> _Exercise brief_:
The answer must consist solely of the lines from the one containing "Binder Arg60, in" through the last line of the records, set down exactly and without any pictures.

> _Recorded data_:
Segment Open

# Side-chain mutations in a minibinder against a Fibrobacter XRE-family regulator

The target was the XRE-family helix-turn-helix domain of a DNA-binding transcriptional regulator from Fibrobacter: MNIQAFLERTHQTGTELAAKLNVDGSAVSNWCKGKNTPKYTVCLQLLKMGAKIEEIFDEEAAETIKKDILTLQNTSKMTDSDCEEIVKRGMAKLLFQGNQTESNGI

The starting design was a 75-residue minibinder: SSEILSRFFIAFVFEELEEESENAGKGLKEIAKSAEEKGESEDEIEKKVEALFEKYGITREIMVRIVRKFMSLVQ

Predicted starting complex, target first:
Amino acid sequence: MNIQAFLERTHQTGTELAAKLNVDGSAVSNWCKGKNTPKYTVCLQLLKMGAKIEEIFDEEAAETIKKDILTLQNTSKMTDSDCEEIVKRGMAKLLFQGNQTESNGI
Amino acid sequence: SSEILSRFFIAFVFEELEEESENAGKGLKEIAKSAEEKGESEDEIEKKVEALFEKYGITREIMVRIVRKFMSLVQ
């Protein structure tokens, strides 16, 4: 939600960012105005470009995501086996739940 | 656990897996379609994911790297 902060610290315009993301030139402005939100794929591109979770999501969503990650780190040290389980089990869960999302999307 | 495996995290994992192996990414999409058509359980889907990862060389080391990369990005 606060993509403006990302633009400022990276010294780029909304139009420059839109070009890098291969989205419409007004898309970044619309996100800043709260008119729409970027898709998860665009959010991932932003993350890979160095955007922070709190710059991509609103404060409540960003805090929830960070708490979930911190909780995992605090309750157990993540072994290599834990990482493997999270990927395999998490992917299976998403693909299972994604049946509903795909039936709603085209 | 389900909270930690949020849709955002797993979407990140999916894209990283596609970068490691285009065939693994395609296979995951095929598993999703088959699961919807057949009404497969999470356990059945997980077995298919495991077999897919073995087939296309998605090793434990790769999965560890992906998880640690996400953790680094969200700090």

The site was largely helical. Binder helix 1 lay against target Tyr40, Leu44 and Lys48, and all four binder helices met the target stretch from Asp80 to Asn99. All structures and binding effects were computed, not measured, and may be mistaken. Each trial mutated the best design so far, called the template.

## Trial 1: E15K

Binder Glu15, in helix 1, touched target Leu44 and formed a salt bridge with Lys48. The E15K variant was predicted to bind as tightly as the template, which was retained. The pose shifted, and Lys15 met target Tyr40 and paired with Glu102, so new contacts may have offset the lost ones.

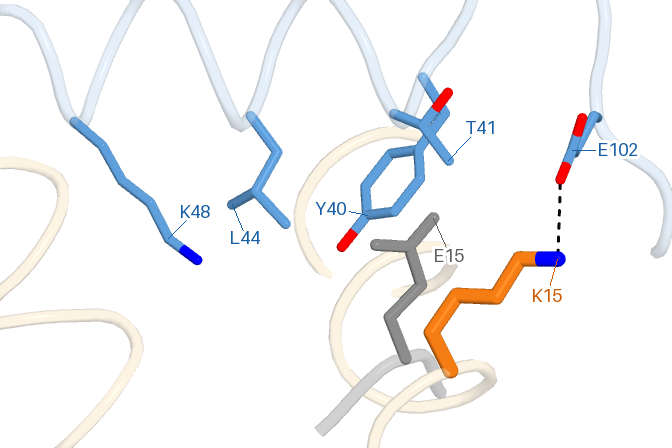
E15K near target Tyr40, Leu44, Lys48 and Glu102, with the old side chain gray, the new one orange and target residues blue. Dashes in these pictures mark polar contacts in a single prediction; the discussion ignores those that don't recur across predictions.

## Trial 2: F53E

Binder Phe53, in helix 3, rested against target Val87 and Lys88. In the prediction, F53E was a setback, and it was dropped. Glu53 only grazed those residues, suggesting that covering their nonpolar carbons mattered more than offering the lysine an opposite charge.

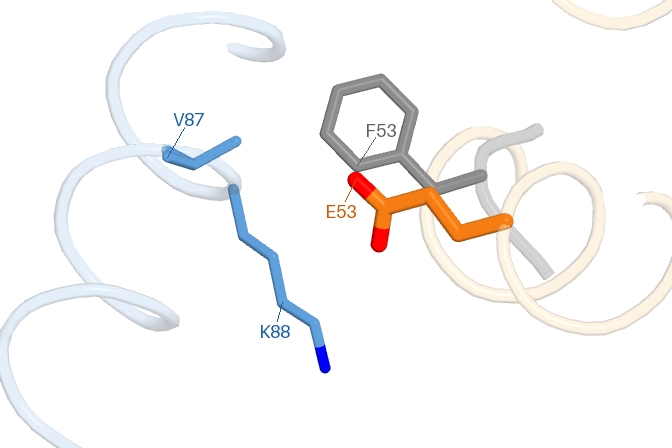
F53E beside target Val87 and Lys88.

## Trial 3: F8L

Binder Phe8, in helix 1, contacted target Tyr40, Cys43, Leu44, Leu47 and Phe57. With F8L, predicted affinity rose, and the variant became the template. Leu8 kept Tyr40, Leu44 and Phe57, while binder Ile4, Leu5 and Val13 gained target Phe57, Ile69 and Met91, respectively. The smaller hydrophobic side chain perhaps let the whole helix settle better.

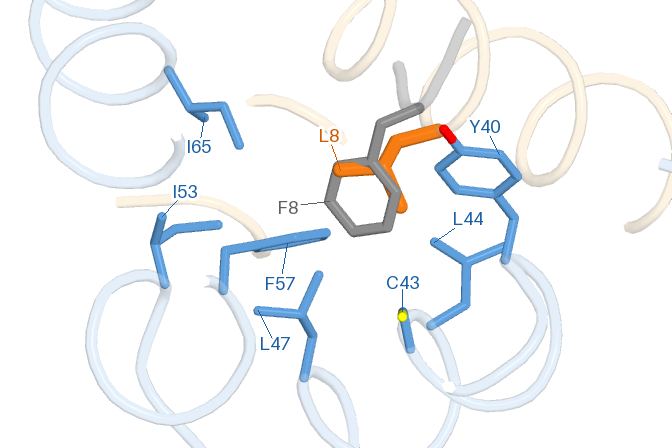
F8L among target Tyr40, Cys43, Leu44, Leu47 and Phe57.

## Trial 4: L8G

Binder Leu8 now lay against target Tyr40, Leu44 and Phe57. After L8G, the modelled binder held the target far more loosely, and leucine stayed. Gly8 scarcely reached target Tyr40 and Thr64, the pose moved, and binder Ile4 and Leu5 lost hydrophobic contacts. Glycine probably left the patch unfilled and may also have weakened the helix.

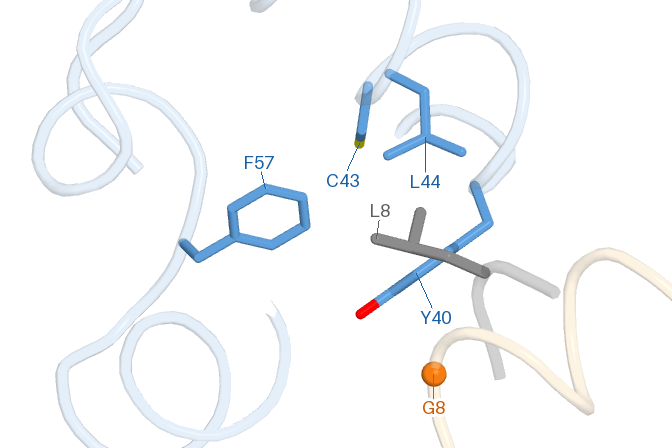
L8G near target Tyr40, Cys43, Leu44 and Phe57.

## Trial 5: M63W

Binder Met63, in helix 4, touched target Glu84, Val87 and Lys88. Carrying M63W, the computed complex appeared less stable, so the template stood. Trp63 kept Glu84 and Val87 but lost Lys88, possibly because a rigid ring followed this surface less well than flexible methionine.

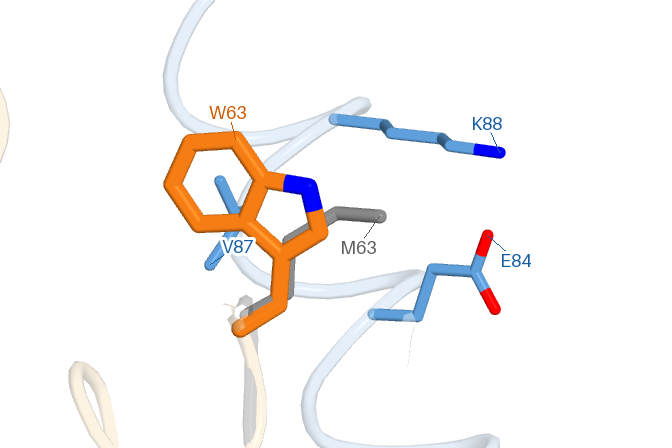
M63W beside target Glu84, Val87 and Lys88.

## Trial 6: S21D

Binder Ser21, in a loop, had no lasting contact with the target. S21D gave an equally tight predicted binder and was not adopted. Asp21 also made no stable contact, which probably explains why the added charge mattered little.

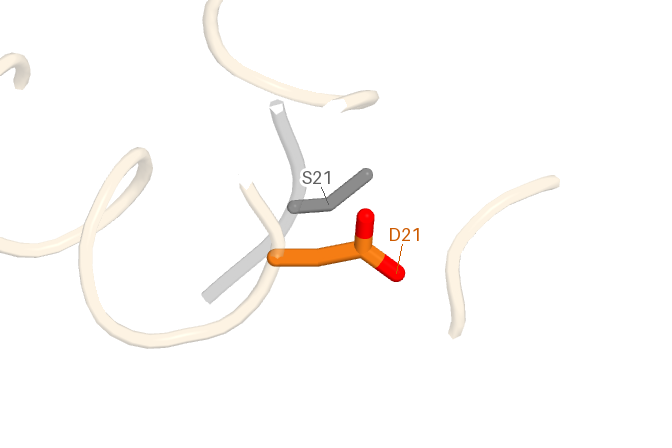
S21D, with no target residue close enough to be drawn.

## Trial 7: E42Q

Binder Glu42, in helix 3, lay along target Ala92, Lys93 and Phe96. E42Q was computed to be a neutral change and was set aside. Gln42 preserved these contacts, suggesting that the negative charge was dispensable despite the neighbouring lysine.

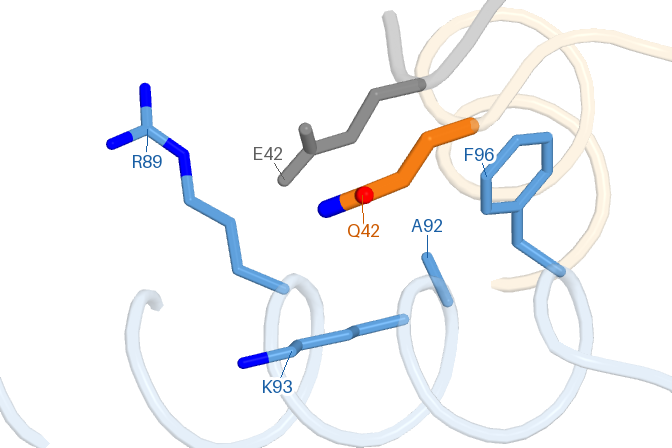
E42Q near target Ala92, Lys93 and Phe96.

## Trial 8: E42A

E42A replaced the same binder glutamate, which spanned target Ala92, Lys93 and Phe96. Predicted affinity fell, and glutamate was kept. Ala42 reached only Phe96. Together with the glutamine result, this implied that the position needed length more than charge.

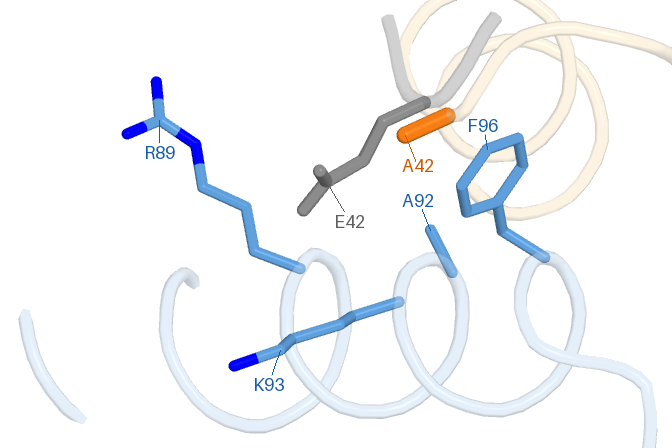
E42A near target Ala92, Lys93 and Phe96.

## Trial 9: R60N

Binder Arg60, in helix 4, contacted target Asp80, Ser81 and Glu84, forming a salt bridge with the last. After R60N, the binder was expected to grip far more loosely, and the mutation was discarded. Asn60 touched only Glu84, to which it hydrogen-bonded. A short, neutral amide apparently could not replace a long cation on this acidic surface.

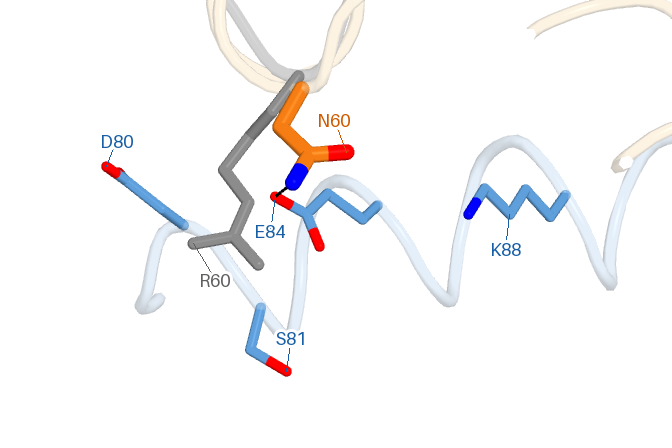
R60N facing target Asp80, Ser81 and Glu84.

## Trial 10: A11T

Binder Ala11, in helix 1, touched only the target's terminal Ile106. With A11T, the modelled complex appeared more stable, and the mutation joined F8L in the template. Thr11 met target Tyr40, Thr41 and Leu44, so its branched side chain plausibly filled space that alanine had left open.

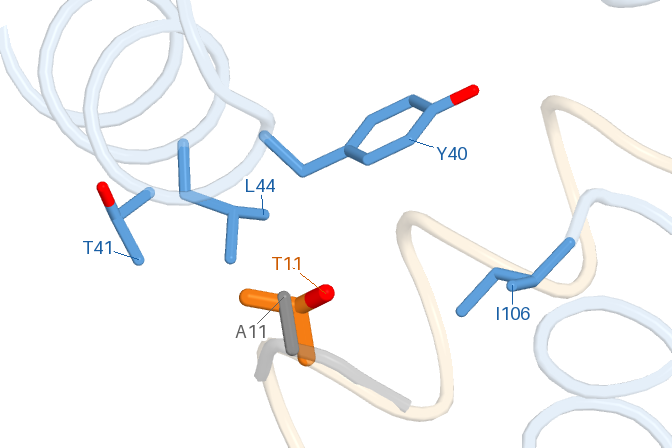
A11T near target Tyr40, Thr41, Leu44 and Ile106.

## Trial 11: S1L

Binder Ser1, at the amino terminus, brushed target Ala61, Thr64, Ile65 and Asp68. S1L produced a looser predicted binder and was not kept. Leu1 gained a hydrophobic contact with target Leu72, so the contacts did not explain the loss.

Segment Closed

> _Solution to this task_:
Binder Arg60, in helix 4, contacted target Asp80, Ser81 and Glu84, forming a salt bridge with the last. After R60N, the binder was expected to grip far more loosely, and the mutation was discarded. Asn60 touched only Glu84, to which it hydrogen-bonded. A short, neutral amide apparently could not replace a long cation on this acidic surface.

R60N facing target Asp80, Ser81 and Glu84.

## Trial 10: A11T

Binder Ala11, in helix 1, touched only the target's terminal Ile106. With A11T, the modelled complex appeared more stable, and the mutation joined F8L in the template. Thr11 met target Tyr40, Thr41 and Leu44, so its branched side chain plausibly filled space that alanine had left open.

A11T near target Tyr40, Thr41, Leu44 and Ile106.

## Trial 11: S1L

Binder Ser1, at the amino terminus, brushed target Ala61, Thr64, Ile65 and Asp68. S1L produced a looser predicted binder and was not kept. Leu1 gained a hydrophobic contact with target Leu72, so the contacts did not explain the loss.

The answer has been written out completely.